**Work instruction:** Whenever "another" appears in a line, please copy that line from the data.

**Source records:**
────────────────────────────────────────

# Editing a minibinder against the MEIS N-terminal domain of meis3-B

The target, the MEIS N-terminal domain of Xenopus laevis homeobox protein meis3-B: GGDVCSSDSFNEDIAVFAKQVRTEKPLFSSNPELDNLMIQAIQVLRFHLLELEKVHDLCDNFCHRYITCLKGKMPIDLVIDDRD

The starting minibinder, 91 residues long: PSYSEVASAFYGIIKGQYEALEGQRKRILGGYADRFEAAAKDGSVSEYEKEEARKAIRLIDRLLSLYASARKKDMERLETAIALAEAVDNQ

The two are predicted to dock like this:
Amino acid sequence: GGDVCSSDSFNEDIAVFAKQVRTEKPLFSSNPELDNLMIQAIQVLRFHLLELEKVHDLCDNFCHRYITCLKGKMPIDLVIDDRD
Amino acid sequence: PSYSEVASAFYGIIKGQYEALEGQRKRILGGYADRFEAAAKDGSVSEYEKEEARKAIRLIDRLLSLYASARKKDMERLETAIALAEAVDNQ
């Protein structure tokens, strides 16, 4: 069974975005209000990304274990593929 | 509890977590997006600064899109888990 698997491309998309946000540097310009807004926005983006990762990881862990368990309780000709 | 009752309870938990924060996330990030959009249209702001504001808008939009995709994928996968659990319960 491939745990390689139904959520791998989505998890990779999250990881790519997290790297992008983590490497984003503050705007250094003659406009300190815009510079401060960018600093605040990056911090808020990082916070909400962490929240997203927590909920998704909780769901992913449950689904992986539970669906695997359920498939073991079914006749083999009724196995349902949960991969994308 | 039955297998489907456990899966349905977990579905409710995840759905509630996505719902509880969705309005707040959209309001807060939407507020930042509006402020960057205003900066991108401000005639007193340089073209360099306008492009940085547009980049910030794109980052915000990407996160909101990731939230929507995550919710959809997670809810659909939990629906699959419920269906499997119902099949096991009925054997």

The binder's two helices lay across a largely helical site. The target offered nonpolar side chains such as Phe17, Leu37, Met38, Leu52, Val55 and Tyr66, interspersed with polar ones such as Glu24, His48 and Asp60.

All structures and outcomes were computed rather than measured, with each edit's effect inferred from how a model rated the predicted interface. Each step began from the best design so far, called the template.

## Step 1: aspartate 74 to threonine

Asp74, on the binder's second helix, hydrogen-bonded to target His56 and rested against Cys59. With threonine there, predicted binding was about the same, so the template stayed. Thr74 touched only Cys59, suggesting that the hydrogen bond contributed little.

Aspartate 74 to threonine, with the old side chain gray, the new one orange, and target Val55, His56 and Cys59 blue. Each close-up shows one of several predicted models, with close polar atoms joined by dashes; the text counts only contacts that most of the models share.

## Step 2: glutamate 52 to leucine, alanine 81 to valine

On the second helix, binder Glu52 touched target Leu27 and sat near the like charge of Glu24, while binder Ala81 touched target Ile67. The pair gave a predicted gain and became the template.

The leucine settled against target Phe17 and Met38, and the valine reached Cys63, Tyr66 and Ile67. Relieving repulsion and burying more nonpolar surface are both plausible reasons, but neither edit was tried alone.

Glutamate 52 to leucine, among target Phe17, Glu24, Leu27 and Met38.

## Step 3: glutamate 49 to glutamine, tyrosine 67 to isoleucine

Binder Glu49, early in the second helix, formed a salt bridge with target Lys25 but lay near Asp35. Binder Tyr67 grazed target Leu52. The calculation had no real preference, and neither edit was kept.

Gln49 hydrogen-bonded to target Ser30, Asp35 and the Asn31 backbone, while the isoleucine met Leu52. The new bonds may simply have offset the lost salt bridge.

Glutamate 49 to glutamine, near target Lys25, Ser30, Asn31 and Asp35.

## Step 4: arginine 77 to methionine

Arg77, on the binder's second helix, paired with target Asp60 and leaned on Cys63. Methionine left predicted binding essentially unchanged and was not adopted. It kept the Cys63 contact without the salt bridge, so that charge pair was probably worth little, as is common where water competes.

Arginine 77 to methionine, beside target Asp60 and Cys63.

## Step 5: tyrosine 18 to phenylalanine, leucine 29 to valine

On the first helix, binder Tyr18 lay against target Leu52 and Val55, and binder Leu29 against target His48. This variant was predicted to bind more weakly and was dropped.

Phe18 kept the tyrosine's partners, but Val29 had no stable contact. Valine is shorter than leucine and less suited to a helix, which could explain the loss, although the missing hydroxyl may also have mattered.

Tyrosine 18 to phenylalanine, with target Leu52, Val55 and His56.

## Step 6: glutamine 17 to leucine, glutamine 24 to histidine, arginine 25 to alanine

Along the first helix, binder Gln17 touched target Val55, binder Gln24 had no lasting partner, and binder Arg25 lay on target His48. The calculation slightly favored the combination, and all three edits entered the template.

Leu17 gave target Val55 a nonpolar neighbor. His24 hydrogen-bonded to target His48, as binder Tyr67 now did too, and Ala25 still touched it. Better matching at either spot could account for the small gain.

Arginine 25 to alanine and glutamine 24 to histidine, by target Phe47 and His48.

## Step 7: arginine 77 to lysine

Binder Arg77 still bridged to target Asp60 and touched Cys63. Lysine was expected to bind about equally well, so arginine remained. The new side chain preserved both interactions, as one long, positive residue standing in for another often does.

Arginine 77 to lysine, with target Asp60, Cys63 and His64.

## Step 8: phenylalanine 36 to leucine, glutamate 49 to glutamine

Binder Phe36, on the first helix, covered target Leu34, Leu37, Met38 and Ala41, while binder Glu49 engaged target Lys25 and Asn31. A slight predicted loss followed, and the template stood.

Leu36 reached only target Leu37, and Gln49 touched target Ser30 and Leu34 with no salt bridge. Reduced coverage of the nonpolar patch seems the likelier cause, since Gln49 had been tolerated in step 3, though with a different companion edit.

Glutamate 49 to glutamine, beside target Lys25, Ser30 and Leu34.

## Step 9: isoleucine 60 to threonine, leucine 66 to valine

────────────────────────────────────────

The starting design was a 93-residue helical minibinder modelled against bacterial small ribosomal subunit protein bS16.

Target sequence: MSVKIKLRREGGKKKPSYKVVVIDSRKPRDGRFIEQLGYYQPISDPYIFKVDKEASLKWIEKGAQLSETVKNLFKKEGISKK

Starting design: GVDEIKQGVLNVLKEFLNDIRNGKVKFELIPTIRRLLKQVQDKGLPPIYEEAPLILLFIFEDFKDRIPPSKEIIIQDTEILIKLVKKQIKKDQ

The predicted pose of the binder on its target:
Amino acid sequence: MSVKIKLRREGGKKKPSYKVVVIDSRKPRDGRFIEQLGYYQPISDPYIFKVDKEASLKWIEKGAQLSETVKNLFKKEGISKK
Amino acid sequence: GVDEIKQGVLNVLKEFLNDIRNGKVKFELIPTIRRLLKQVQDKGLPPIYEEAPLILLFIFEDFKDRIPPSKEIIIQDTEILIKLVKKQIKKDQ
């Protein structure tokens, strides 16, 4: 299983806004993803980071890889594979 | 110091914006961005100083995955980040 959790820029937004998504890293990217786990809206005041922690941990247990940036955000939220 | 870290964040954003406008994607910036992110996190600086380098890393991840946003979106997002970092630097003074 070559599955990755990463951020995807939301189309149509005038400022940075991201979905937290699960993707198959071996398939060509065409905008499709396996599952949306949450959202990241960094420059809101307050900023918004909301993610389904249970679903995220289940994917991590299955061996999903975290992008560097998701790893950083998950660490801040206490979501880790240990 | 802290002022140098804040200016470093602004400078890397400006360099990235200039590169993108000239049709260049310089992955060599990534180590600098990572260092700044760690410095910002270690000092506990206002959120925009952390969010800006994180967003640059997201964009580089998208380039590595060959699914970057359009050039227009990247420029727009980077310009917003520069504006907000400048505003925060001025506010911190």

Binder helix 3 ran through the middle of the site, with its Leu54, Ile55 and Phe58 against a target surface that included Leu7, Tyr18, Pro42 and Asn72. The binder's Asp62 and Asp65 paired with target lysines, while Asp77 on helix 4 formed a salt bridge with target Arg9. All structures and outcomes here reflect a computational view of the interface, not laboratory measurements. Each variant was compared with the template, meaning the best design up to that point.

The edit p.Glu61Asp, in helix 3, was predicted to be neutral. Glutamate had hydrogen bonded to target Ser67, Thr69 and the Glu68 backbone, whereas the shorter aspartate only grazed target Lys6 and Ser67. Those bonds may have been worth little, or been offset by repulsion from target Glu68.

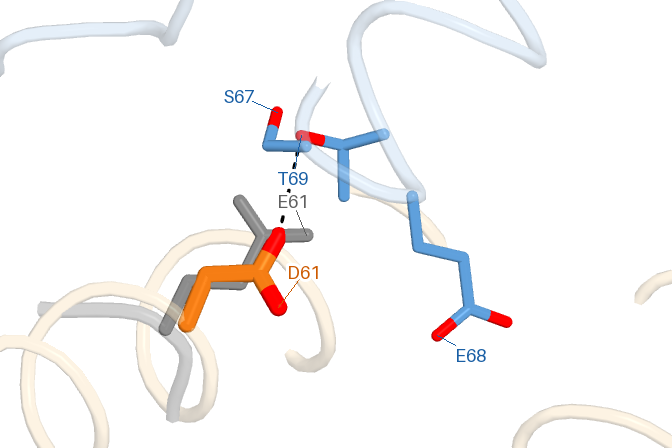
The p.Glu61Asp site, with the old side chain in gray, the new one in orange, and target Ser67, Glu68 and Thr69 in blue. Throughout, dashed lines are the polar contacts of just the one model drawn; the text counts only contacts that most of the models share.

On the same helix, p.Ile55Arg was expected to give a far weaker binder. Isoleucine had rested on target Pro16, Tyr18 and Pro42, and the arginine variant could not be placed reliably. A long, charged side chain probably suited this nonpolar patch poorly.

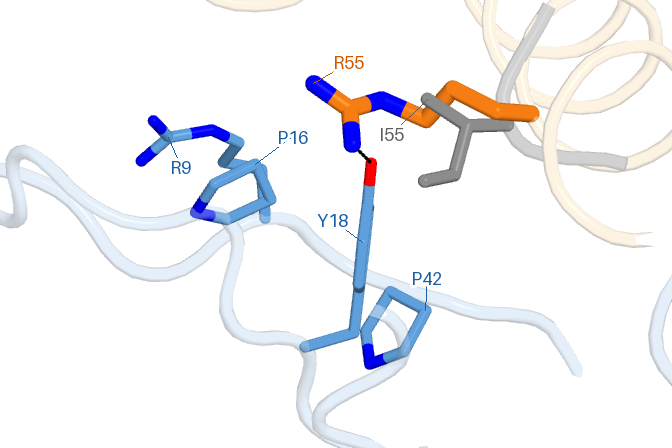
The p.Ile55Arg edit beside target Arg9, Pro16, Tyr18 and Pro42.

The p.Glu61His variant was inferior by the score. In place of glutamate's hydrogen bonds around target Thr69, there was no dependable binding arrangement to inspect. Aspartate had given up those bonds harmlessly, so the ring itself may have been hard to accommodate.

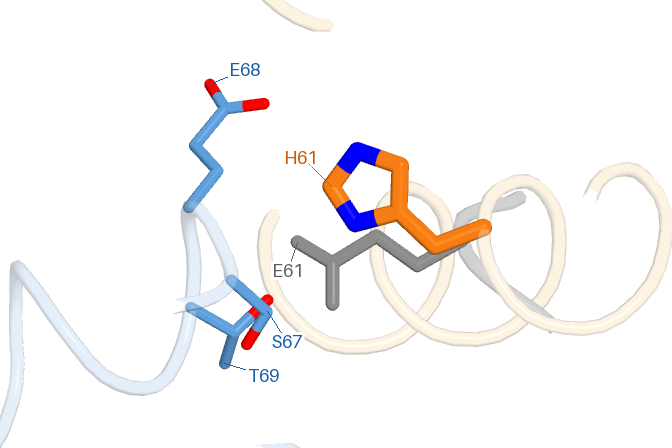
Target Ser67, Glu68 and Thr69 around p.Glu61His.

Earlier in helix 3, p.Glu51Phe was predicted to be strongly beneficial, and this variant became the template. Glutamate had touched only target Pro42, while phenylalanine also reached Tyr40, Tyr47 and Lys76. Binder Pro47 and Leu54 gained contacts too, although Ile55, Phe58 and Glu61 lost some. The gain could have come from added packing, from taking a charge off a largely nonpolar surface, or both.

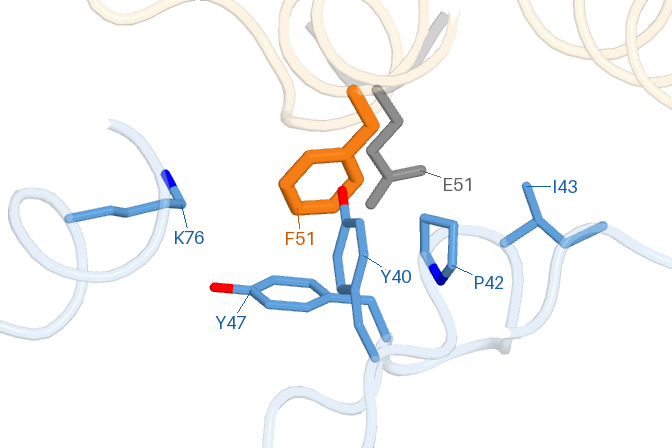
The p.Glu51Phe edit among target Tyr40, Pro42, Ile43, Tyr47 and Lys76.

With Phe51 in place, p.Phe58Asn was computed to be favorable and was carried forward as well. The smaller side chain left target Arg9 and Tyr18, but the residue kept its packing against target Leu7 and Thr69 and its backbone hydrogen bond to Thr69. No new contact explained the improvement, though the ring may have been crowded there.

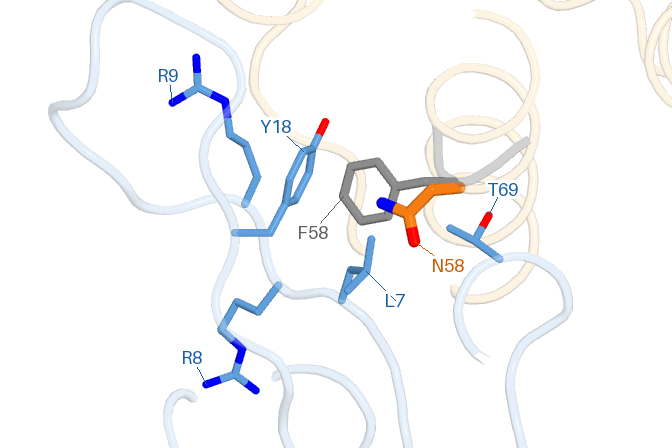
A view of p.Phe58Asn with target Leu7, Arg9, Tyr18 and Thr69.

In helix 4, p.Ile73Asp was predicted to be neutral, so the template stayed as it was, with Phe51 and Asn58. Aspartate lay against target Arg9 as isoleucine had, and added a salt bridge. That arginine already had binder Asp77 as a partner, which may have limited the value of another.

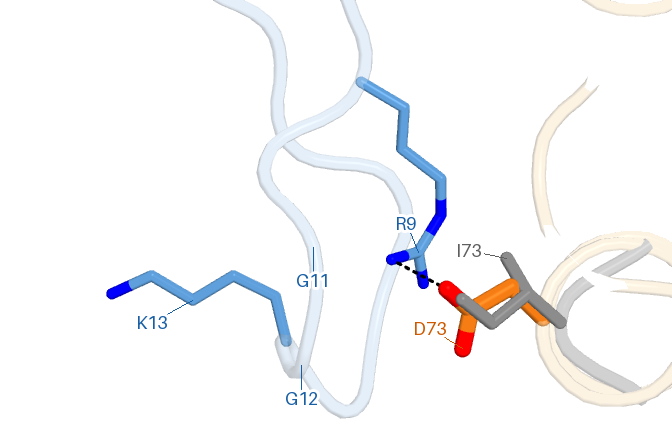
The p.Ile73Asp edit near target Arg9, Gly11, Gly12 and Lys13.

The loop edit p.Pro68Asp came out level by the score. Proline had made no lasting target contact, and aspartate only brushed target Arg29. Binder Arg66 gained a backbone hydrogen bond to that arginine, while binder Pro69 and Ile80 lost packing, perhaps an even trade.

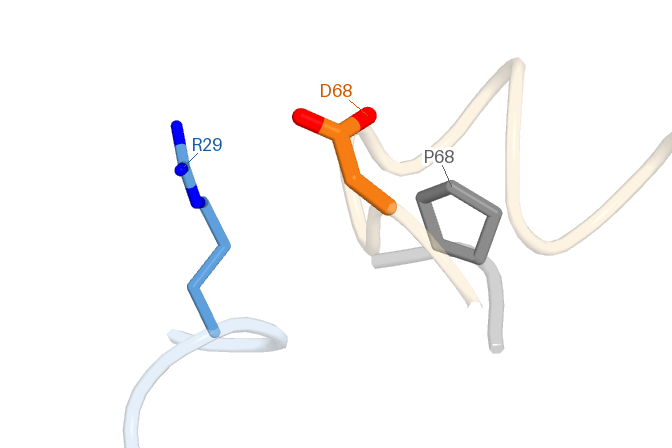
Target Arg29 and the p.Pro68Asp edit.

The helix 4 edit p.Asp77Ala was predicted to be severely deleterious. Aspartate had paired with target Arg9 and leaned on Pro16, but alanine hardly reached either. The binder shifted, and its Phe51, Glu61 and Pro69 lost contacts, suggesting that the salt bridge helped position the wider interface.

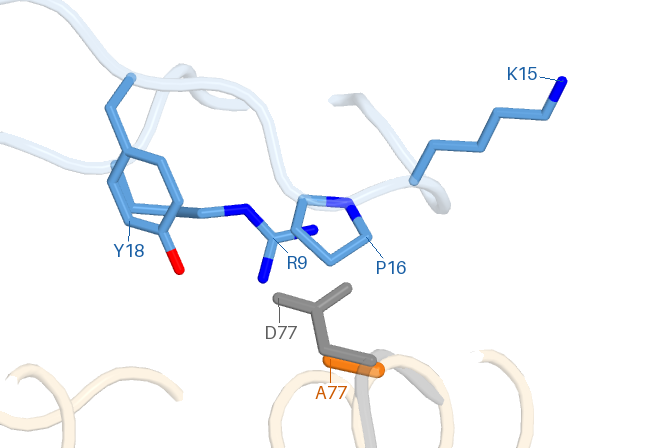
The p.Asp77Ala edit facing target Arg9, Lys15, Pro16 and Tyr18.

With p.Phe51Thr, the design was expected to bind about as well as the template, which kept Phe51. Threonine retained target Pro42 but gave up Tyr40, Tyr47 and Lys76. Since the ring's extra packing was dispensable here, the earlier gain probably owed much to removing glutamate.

────────────────────────────────────────

**Worked solution:**
Binder Arg77 still bridged to target Asp60 and touched Cys63. Lysine was expected to bind about equally well, so arginine remained. The new side chain preserved both interactions, as one long, positive residue standing in for another often does.
In helix 4, p.Ile73Asp was predicted to be neutral, so the template stayed as it was, with Phe51 and Asn58. Aspartate lay against target Arg9 as isoleucine had, and added a salt bridge. That arginine already had binder Asp77 as a partner, which may have limited the value of another.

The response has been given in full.